Despite ending, you wake.
With a new world at stake,
You're met by an eel—
Who's familiar, you feel;
He tells you of gods
Who reside here at odds—
"Here" being the Ocean between
The end of one world and the next unseen.
Each god has something they need to learn,
For creation is something they have to earn:
The god of joy and revelry
Must learn some responsibility—
The gods of kindness and anger, though
Must learn that the world is not their foe—
The god of curiosity and hunger, at last
Must learn restraint, to not eat too fast.
There are more gods waiting, too,
But even just three gives you enough to do.
The first gods you meet don't want to be met;
They raise a barrier, thinking you a threat.
You eventually win over the traumatized twins,
Finding they sport matching mischievous grins.

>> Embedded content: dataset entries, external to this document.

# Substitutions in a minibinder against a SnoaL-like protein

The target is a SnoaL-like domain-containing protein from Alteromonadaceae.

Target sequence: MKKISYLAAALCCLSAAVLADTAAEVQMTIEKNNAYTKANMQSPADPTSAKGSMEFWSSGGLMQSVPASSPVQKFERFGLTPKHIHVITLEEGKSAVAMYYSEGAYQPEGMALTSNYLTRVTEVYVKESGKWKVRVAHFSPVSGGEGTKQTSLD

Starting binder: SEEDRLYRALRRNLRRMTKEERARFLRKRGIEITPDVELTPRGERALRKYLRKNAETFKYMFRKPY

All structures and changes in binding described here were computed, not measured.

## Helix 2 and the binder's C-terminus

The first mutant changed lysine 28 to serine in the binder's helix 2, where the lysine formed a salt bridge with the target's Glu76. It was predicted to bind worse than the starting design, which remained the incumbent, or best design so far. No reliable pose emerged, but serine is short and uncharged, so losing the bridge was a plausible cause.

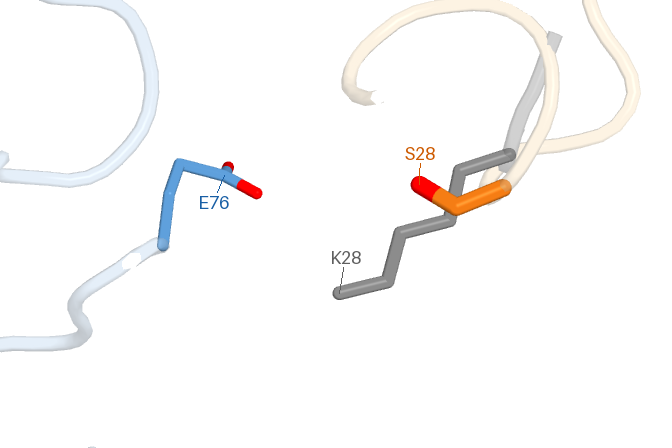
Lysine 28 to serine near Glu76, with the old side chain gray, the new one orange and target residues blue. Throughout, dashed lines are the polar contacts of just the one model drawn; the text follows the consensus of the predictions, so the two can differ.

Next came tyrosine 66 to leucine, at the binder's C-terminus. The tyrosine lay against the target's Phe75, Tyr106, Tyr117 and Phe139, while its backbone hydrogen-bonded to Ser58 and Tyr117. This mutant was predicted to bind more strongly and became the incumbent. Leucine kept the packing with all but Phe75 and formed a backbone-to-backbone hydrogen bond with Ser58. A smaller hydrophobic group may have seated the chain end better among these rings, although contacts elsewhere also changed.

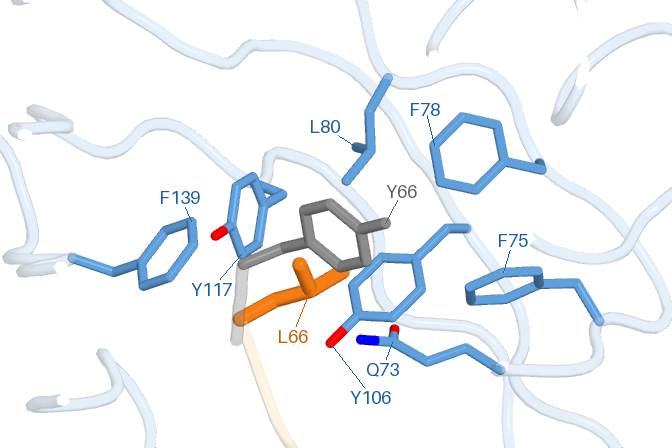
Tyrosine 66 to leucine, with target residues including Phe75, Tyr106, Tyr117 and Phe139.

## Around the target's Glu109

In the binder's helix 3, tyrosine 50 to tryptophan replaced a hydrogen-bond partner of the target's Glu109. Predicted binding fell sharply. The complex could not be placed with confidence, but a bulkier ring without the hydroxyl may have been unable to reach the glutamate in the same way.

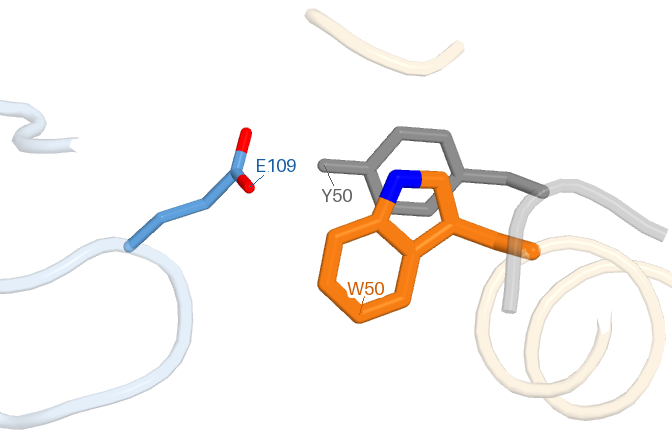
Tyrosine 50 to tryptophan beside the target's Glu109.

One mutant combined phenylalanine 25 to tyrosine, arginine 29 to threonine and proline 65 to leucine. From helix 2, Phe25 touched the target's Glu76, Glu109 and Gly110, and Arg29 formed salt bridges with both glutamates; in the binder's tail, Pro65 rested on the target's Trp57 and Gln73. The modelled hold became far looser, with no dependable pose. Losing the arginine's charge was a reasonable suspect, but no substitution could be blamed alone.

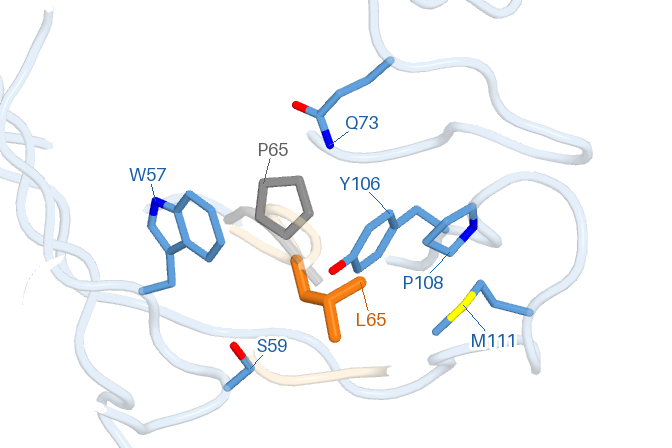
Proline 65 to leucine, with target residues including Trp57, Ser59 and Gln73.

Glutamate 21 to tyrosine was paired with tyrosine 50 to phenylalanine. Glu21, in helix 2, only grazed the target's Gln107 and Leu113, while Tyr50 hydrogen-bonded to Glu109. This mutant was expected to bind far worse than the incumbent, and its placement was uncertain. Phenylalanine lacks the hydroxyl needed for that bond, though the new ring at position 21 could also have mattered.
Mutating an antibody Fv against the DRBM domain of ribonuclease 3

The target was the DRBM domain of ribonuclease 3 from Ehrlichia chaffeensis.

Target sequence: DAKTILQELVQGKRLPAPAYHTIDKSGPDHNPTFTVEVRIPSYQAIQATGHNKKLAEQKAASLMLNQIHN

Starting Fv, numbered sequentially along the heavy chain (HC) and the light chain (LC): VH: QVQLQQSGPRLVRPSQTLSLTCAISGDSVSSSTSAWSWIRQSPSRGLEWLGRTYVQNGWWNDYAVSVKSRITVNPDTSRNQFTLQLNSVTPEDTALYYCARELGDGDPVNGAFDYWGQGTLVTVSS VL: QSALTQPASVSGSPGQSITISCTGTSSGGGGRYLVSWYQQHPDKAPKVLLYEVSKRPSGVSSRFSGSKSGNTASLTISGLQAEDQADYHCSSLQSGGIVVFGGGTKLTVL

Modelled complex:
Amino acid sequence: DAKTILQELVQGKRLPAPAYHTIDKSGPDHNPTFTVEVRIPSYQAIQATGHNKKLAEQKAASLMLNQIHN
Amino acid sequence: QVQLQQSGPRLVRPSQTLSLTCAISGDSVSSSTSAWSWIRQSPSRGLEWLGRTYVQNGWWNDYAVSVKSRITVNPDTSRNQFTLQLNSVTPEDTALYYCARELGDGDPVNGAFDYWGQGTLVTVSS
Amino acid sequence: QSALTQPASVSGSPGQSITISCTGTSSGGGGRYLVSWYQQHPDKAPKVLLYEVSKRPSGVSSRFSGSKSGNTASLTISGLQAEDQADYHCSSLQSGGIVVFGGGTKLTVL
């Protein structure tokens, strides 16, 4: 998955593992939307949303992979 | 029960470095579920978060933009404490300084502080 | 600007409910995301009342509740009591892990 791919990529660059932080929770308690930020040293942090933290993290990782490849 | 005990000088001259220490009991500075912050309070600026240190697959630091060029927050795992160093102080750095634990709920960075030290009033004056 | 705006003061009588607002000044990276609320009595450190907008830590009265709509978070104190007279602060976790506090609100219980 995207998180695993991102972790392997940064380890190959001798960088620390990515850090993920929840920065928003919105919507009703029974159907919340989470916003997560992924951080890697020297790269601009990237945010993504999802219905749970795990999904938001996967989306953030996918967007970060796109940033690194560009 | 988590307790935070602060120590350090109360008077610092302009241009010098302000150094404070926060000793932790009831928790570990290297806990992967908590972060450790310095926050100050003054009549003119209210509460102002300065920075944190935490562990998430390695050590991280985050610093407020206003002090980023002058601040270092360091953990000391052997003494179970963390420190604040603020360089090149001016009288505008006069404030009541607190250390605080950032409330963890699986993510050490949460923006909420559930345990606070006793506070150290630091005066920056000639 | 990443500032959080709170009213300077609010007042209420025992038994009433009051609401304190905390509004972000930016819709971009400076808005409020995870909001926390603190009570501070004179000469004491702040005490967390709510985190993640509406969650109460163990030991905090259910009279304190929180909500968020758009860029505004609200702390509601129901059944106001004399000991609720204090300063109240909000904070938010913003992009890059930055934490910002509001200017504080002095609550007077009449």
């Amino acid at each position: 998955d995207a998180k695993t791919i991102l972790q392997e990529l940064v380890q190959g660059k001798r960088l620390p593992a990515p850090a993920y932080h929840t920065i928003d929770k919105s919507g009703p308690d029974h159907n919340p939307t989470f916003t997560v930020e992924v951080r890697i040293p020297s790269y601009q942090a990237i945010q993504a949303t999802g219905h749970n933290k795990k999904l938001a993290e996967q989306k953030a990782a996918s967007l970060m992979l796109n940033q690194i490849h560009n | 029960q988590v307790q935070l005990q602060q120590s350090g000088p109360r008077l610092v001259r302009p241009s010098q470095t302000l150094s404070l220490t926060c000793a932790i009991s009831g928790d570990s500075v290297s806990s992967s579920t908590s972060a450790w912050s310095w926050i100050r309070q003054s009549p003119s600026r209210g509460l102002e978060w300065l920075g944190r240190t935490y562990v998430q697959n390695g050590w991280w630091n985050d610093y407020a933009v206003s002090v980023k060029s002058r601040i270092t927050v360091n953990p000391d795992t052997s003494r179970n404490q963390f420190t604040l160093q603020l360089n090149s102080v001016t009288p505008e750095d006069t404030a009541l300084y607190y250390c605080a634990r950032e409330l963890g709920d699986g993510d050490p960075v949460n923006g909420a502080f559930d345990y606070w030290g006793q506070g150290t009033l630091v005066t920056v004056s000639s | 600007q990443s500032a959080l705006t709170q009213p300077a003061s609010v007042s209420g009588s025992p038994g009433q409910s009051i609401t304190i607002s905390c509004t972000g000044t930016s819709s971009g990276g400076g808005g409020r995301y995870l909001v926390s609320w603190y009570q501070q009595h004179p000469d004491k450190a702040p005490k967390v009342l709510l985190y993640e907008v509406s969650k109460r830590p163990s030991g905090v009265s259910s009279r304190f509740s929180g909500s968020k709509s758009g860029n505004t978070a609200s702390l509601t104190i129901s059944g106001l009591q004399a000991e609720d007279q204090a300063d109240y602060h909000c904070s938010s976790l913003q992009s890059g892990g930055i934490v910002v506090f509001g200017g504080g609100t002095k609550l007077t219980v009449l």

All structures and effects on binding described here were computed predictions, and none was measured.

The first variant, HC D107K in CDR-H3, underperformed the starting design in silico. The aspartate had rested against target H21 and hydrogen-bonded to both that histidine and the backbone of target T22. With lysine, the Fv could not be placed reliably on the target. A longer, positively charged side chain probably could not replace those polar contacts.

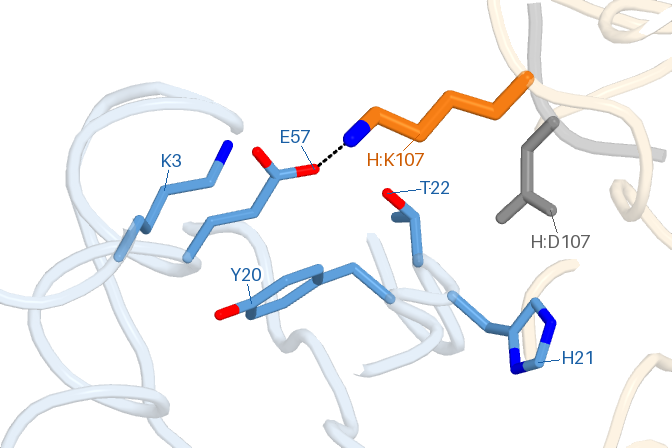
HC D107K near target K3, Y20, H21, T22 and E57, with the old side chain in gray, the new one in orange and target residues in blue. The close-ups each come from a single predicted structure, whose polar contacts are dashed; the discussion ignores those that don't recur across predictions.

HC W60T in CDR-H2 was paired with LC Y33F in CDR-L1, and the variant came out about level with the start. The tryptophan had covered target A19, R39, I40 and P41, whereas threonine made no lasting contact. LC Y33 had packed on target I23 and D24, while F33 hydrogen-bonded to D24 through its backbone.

Their mood changes quickly
Between pranking and prickly,
But they're just kids, they're young;
They've got good hearts, just a bit high-strung.

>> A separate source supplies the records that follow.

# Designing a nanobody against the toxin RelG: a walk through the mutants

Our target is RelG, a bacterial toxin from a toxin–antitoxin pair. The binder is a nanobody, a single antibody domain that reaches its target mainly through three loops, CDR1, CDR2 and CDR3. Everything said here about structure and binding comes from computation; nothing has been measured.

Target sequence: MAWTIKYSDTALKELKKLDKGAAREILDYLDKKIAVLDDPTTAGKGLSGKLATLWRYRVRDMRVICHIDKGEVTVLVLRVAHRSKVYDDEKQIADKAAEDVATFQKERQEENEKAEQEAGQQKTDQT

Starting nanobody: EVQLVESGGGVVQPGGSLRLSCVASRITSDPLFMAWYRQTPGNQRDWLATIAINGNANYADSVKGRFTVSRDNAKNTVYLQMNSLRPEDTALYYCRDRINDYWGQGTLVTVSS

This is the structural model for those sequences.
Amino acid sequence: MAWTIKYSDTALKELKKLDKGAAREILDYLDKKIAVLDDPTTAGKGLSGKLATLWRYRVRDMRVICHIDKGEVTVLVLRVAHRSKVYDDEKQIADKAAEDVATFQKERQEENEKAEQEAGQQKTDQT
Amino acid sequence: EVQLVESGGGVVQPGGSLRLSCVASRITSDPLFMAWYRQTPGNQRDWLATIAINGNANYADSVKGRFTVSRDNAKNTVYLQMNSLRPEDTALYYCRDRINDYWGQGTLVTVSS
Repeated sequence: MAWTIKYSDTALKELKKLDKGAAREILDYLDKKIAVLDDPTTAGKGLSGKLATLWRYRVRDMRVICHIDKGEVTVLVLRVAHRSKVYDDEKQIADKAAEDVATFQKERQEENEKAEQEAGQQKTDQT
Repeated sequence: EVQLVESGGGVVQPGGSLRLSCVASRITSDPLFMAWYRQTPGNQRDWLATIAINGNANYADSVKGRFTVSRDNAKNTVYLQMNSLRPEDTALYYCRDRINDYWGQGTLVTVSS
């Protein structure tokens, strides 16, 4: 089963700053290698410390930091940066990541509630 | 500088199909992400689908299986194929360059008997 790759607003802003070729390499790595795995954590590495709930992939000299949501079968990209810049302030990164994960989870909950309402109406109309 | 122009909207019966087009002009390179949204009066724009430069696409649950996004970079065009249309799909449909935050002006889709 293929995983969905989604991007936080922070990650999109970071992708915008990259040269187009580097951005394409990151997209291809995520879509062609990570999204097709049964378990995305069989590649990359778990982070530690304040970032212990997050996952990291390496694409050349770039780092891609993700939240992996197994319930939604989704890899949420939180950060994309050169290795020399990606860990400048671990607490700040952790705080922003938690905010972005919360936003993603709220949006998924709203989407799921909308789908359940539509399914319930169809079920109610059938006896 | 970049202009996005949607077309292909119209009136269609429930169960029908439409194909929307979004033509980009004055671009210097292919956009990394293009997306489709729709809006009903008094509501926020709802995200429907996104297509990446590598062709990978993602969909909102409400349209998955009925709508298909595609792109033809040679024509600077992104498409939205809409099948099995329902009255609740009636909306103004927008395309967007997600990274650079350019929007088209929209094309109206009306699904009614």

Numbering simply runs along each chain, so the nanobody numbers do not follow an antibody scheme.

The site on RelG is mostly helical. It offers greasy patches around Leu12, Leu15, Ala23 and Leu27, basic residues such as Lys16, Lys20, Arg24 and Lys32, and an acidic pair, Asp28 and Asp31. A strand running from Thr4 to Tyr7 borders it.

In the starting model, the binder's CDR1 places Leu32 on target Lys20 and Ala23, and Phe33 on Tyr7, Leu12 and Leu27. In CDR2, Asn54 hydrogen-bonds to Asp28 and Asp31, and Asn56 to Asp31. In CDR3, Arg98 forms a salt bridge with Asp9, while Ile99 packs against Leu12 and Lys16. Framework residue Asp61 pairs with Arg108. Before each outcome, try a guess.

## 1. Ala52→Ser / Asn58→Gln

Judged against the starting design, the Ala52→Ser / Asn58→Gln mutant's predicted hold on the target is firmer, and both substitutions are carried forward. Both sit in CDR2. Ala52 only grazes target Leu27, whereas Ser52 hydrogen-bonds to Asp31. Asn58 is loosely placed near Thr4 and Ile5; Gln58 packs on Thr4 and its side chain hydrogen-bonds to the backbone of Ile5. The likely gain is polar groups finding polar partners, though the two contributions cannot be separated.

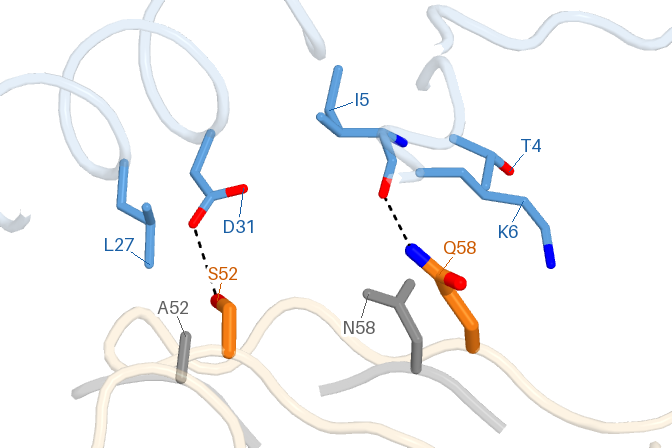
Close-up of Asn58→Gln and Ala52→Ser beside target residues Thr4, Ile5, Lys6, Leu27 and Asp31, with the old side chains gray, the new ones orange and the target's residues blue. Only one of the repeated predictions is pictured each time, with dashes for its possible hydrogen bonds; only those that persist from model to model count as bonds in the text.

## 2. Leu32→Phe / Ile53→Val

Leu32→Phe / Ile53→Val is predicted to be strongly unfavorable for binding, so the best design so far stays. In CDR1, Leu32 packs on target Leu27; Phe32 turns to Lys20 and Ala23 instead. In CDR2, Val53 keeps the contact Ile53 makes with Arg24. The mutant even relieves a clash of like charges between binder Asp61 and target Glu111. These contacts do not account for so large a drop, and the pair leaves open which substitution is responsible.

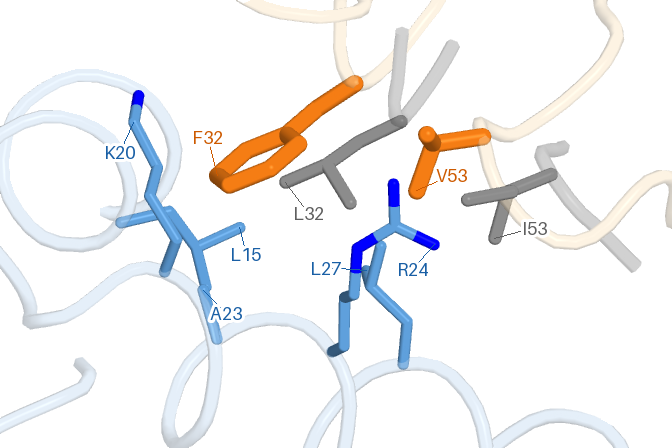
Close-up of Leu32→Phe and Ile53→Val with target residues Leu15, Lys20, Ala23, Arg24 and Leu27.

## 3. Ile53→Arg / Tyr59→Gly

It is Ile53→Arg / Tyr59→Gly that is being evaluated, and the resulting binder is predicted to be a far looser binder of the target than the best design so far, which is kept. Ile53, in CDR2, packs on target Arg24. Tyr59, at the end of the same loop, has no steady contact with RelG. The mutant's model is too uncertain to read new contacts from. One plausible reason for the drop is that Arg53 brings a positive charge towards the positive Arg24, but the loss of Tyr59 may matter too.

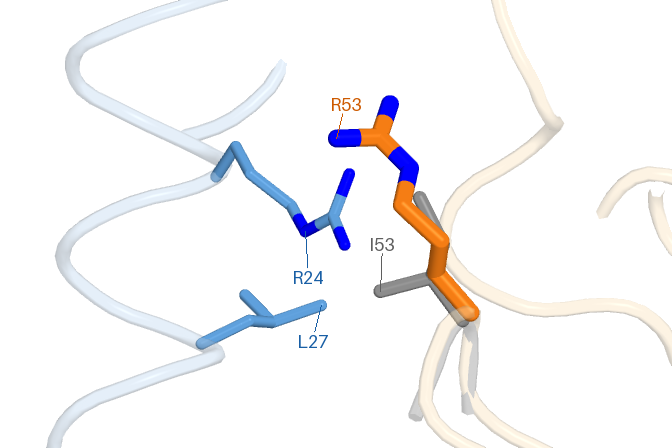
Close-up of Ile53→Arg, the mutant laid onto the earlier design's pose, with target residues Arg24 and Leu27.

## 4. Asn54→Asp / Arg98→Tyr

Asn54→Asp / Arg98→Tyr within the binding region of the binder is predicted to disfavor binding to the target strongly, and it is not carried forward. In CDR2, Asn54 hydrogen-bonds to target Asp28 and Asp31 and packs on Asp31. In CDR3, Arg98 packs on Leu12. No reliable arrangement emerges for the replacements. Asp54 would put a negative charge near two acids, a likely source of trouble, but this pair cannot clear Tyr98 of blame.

Regardless, there's not much to say until you know more
About the rest of the Ocean you have yet to explore.
You enter a cave and find a strange pod,
That houses a very small hungering god.
The curious larva dreams of faraway places,
And meeting others with similar faces—
But right now, it just wants to find some food,
Making it simple to raise its mood.
You leave to find the next god on your list
And encounter an otter who knows how to twist.
He's having a party in a forest of kelp,
And you're not sure that he even needs your help—
He takes you to a grove away from the fun,
Allowing you to tell him of the hungry one.
He gives you a seed for the larva to plant;
If allowed to grow, much food it will grant.
So you return to the pod and plant the seed,
Which the larva sets upon with insatiable greed.
The first big choice is upon you, now,
As every choice will determine how
The gods all learn and interact with each other—
'Cause one way or another,
The new world MUST be made;
This Ocean is temporary, it WILL fade.
If the gods learned their lessons well,
Then surely the new world will be swell.
But if they didn't learn, what then?
Well then you ready your archival pen;
Once the new world is made, your role is to observe—
You'll record everything with the intent to preserve.
A world made by an immature god
Will be thrown into war, its creation flawed.
Although a world made by a god more mature,
Can still go to war with the other gods, for sure.
If any god did not learn their Ocean-borne lesson,
Then they'll try to take the new world with aggression.
Which side will prevail?
Did you make a harmonic world, or fail?
No matter the outcome
It's something to learn from—
Are you ready to do it all over again?
The next cycle is once again due to begin.